Part 16 (2/2)

He could readily drop out at his destination, and bid the driver continue to the Gare du Nord; and the Metro was neither quick nor direct enough for his design--which included getting under cover well before daybreak.

Somewhat sulkily, then, if without betraying his temper, he signalled the cocher, opened the door, and handed the girl in.

”If you don't mind dropping me en route...”

”I shall be very glad,” she said ... ”anything to repay, even in part, the courtesy you've shown me!”

”Oh, please don't fret about that....”

He gave the driver precise directions, climbed in, and settled himself beside the girl. The whip cracked, the horse sighed, the driver swore; the aged fiacre groaned, stirred with reluctance, crawled wearily off through the thickening drizzle.

Within its body a common restraint held silence like a wall between the two.

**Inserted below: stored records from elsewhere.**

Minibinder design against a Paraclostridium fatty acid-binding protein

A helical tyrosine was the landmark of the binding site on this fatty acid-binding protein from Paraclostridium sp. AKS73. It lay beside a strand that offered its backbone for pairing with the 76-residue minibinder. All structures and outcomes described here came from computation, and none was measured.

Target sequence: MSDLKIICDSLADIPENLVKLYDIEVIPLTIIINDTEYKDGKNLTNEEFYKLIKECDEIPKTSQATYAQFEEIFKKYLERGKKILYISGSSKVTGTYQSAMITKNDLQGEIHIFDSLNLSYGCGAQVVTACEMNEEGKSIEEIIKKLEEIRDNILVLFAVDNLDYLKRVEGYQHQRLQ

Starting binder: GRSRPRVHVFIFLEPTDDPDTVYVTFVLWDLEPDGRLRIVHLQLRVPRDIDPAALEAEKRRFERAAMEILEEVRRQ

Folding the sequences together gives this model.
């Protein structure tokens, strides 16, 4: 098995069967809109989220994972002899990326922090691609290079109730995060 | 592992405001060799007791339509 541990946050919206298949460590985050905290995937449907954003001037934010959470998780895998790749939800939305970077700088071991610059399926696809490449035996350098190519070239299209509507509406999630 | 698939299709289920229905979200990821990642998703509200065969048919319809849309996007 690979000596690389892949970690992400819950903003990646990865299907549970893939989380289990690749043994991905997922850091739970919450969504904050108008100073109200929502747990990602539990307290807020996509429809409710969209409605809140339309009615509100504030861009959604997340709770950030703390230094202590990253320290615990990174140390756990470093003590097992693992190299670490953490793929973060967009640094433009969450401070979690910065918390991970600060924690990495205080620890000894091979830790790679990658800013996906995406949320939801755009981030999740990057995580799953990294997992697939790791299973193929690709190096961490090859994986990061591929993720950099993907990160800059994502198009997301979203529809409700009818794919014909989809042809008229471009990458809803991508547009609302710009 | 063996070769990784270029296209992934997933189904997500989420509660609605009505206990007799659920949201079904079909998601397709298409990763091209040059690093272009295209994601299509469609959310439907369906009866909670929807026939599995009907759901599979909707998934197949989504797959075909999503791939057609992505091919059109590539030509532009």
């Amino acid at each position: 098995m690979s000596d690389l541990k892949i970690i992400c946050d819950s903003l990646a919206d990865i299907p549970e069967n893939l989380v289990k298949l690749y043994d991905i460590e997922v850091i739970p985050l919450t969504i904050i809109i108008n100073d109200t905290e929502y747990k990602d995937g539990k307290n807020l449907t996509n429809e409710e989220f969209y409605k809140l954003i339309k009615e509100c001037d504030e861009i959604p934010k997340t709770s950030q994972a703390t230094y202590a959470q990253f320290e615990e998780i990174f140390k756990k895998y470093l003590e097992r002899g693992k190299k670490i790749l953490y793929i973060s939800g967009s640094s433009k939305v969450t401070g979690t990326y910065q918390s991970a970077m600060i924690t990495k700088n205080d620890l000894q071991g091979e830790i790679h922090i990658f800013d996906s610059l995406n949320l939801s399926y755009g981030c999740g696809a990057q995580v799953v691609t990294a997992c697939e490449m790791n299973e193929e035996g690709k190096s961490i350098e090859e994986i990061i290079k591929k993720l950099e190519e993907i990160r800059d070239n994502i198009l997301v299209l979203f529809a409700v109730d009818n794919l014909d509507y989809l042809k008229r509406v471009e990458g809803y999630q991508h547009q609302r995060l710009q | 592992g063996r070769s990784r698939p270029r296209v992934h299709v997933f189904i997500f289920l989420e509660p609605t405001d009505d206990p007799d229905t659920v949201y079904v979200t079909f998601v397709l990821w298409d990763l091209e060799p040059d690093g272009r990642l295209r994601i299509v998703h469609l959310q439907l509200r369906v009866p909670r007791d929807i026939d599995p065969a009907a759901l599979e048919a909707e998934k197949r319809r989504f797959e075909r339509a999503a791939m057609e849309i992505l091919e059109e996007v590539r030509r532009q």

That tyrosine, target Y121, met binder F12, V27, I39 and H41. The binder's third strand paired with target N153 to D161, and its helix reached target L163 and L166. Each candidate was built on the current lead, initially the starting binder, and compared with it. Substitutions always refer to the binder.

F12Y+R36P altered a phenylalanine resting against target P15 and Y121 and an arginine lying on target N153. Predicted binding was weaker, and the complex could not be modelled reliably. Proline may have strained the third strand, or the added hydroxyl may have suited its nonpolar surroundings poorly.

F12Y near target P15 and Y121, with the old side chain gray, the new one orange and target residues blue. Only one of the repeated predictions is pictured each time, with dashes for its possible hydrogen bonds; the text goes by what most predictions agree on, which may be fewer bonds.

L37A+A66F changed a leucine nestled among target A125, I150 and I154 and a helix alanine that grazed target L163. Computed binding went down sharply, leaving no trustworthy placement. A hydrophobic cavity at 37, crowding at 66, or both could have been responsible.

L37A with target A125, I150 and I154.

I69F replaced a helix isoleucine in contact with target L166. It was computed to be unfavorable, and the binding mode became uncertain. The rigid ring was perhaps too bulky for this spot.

The girl sat with face averted, reading through the window what corner signs they pa.s.sed: rue Bonaparte, rue Jacob, rue des Saints Peres, Quai Malquais, Pont du Carrousel; recognizing at least one landmark in the gloomy arches of the Louvre; vaguely wondering at the inept French taste in nomenclature which had christened that vast, louring, echoing quadrangle the place du Carrousel, unliveliest of public places in her strange Parisian experience.

And in his turn, Lanyard reviewed those well-remembered ways in vast weariness of spirit--disgusted with himself in consciousness that the girl had somehow divined his distrust....

”The Lone Wolf, eh?” he mused bitterly. ”Rather, the Cornered Rat--if people only knew! Better still, the Errant--no!--the Arrant a.s.s!”

They were skirting the Palais Royal when suddenly she turned to him in an impulsive attempt at self-justification.

”What _must_ you be thinking of me, Mr. Lanyard?”

He was startled: ”I? Oh, don't consider me, please. It doesn't matter what I think--does it?”

”But you've been so kind; I feel I owe you at least some explanation--”

”Oh, as for that,” he countered cheerfully, ”I've got a pretty definite notion you're running away from your father.”

”Yes. I couldn't stand it any longer--”

She caught herself up in full voice, as though tempted but afraid to say more. He waited briefly before offering encouragement.

”I hope I haven't seemed impertinent....”

”No, no!”

Than this impatient negative his pause of invitation evoked no other recognition. She had subsided into her reserve, but--he fancied--not altogether willingly.

Was it, then, possible that he had misjudged her?

”You've friends in London, no doubt?” he ventured.

”No--none.”

”But--”

”I shall manage very well. I shan't be there more than a day or two--till the next steamer sails.”